• [Problem to work on]:
Every line below that holds the string "site" must be copied.
○ ○ ○ ○
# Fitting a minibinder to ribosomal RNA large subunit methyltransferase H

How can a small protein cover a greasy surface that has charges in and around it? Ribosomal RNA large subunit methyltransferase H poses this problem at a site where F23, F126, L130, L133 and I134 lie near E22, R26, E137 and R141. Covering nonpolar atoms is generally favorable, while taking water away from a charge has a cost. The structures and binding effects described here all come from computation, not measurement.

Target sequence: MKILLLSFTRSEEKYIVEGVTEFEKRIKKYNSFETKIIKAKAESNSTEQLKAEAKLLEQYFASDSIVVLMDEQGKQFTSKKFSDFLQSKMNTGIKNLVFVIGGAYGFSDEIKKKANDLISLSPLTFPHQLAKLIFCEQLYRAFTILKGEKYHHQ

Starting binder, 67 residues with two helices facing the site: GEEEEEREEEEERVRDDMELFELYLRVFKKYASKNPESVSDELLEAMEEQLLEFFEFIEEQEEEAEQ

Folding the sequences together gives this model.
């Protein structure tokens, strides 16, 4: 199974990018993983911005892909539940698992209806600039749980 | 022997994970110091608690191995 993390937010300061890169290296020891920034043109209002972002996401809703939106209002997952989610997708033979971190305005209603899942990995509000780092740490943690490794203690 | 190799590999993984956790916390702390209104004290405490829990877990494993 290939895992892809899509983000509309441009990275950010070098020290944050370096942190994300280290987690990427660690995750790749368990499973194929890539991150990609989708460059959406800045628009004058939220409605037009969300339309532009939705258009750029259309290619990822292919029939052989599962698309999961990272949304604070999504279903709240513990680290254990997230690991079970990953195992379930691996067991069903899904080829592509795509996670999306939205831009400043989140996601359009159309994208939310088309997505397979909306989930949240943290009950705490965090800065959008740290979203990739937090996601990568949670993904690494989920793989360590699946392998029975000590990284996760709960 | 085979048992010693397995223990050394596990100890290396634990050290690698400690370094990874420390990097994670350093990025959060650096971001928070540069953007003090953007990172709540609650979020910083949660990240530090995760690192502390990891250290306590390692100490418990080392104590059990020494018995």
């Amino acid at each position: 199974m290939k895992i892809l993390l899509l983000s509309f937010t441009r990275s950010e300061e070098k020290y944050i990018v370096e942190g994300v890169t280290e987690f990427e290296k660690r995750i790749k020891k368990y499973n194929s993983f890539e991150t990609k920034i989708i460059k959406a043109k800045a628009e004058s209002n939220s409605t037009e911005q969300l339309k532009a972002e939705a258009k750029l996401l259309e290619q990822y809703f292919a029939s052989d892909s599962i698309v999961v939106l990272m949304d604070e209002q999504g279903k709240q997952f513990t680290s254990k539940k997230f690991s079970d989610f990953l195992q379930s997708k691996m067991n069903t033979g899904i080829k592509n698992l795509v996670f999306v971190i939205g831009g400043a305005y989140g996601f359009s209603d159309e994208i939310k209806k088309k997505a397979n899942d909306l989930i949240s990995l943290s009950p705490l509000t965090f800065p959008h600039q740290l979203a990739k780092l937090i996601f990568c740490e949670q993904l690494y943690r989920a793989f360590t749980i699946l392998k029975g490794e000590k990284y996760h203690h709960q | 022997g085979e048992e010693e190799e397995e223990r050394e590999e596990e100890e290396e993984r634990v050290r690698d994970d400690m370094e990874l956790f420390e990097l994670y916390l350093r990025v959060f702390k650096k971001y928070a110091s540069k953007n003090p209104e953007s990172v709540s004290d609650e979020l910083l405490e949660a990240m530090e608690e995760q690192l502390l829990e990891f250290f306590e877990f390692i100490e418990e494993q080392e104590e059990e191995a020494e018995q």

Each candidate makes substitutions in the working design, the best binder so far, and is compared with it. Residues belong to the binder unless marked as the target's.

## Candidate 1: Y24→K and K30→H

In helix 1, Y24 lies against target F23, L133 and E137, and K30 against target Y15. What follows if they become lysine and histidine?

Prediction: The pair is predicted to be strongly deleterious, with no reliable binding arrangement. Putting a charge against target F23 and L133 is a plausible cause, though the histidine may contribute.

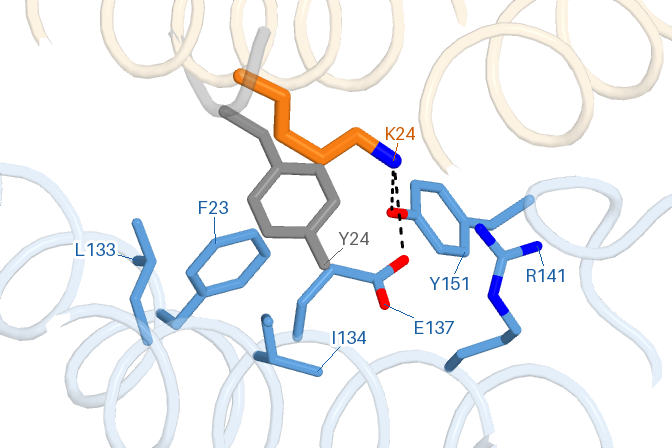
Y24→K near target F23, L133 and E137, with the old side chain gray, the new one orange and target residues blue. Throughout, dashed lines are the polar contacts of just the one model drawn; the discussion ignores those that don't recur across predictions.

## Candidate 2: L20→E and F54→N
○ ○ ○ ○
• [Answer box]:
How can a small protein cover a greasy surface that has charges in and around it? Ribosomal RNA large subunit methyltransferase H poses this problem at a site where F23, F126, L130, L133 and I134 lie near E22, R26, E137 and R141. Covering nonpolar atoms is generally favorable, while taking water away from a charge has a cost. The structures and binding effects described here all come from computation, not measurement.
Starting binder, 67 residues with two helices facing the site: GEEEEEREEEEERVRDDMELFELYLRVFKKYASKNPESVSDELLEAMEEQLLEFFEFIEEQEEEAEQ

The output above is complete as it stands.